First things first my peeps! Wherever you are in this crazy planet of ours, good morning, good afternoon, good evening and good night. As always, enjoy your Friday to the fullest and don’t let nobody fuck it up for you no matter what happens.
On a drinking choice Vs a disease note! I’m not going to come in here and claim to be an expert on alcoholism. But one thing that I can tell you for sure is, that I’m forty-eight years old and I have been drinking on and off ever since I was a teenager. As a matter of fact, I have stopped drinking on my own, for many years in a row and to be honest with you, I didn’t miss it at all. But formany, many, many years now, I have said that “I” believe alcoholism to be a learned behavior rather than a disease. I consider myself an infrequent binge drinker, because I’m able to stop on my own. Plus I only drink on the weekends, since I’m off from work. The thing is, that I only drink either when I’m socializing with family and friends or when I’m bored at home and I feel like just having a few cold ones while listening to some old music. The one thing that you can be sure about is, that I don’t drink because my brain needs it or wants it. When I see my friends drinking, do I want to join them sometimes?Yes! But then I think about how I’m going to feel like shit the next morning. Do I join them sometimes?Yes! But not because I need it, only because I made that choice on my own.

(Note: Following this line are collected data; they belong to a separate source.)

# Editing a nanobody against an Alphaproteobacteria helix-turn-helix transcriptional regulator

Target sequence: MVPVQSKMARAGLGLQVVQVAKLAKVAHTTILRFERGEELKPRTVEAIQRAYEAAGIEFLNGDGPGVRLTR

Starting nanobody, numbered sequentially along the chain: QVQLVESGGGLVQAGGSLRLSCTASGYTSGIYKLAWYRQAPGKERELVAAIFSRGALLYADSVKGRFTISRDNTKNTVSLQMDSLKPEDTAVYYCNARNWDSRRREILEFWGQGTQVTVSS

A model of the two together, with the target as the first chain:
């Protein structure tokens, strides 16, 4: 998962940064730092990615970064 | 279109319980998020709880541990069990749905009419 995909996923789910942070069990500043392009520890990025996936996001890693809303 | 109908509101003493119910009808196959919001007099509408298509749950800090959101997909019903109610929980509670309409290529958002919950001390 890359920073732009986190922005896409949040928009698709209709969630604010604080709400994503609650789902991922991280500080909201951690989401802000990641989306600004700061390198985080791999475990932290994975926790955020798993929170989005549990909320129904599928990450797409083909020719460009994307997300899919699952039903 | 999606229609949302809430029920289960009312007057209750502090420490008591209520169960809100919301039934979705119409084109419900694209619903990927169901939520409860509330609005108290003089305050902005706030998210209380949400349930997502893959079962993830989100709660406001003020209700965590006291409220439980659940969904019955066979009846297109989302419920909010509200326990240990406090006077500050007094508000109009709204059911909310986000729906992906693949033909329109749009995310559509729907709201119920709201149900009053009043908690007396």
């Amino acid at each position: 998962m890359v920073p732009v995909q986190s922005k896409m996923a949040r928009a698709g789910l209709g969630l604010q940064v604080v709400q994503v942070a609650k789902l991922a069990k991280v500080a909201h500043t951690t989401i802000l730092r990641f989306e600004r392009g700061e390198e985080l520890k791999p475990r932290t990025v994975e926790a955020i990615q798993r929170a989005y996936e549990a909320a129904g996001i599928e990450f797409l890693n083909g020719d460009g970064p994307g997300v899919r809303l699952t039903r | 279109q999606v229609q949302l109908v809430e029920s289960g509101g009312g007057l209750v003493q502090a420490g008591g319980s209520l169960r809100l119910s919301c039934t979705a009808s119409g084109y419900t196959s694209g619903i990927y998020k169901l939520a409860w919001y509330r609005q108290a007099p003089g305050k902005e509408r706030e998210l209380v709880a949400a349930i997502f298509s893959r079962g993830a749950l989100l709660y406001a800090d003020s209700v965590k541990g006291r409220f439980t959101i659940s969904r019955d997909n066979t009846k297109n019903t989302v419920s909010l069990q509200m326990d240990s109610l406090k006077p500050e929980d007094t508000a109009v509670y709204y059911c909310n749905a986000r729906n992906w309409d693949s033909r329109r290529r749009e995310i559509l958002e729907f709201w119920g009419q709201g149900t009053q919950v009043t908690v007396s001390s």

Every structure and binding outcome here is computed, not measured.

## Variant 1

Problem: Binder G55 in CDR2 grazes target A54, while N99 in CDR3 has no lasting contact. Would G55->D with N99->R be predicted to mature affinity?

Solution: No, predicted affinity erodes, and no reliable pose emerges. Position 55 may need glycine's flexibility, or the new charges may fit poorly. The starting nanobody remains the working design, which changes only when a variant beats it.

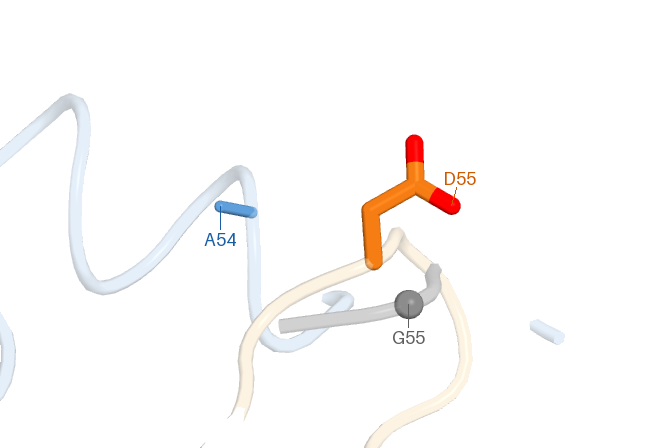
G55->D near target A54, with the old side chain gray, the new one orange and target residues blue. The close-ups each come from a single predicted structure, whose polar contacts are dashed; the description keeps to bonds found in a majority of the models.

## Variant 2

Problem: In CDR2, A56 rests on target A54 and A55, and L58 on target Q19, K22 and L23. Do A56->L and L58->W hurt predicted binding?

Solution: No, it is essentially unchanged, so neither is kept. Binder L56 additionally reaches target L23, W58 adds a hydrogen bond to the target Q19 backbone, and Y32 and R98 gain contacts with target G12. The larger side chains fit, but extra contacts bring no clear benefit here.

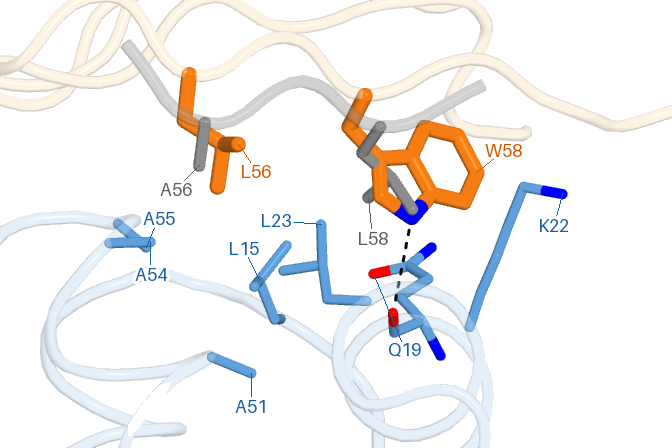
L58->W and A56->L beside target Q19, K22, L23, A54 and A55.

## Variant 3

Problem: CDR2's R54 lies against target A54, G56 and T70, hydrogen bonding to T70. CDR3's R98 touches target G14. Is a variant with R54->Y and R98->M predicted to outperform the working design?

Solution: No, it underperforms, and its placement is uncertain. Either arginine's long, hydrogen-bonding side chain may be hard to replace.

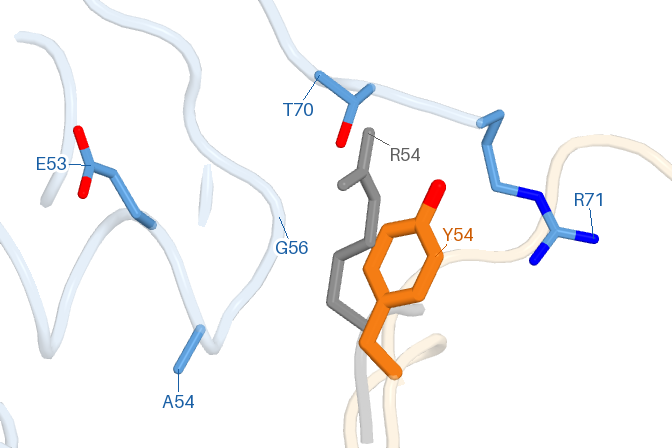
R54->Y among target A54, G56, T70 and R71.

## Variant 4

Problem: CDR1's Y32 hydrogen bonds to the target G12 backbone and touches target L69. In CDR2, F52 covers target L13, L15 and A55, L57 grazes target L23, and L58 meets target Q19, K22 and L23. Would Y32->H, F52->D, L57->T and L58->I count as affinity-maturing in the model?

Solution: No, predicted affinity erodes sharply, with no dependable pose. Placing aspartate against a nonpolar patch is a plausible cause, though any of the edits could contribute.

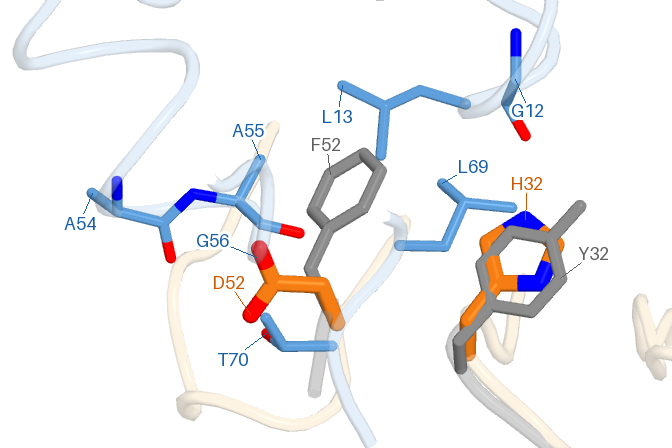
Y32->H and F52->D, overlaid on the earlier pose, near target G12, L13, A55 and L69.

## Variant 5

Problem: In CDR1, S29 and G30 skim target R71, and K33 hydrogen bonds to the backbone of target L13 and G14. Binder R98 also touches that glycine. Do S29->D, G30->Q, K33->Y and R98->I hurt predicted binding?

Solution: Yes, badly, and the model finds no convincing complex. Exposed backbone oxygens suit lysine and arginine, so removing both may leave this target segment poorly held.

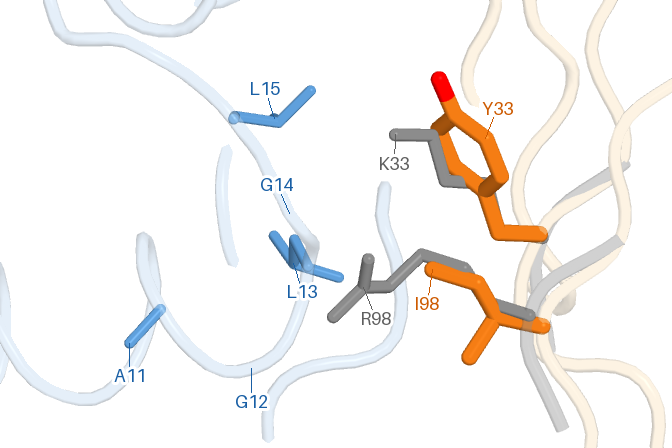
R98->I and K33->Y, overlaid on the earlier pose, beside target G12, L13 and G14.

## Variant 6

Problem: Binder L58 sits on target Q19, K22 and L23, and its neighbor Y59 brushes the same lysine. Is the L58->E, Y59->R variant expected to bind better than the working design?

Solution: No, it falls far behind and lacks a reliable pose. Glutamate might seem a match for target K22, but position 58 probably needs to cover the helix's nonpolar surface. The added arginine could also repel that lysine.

What up! What up! What up! What up y’all! Wherever you are in this crazy planet of ours, I hope that you are having a good morning, good afternoon, good evening or good night. As always, enjoy your Friday to the fullest and don’t let nobody or nothing fuck it up for you no matter what happens.
On a weekend drinking note! Yesterday I saw my shrink Dr. C and we talked about my weekend drinking and binges. We came up with a plan, that since I have stopped drinking for five weekends in the past, this time I will go for six. He also mentioned, that I’m half way there, wich is true. But I did tell him, that I don’t see myself staying sober for the rest of my life. But I do see myself taking long no drinking breaks. He was OK with that and told me, that I should just start with small goals. I’m OK with that.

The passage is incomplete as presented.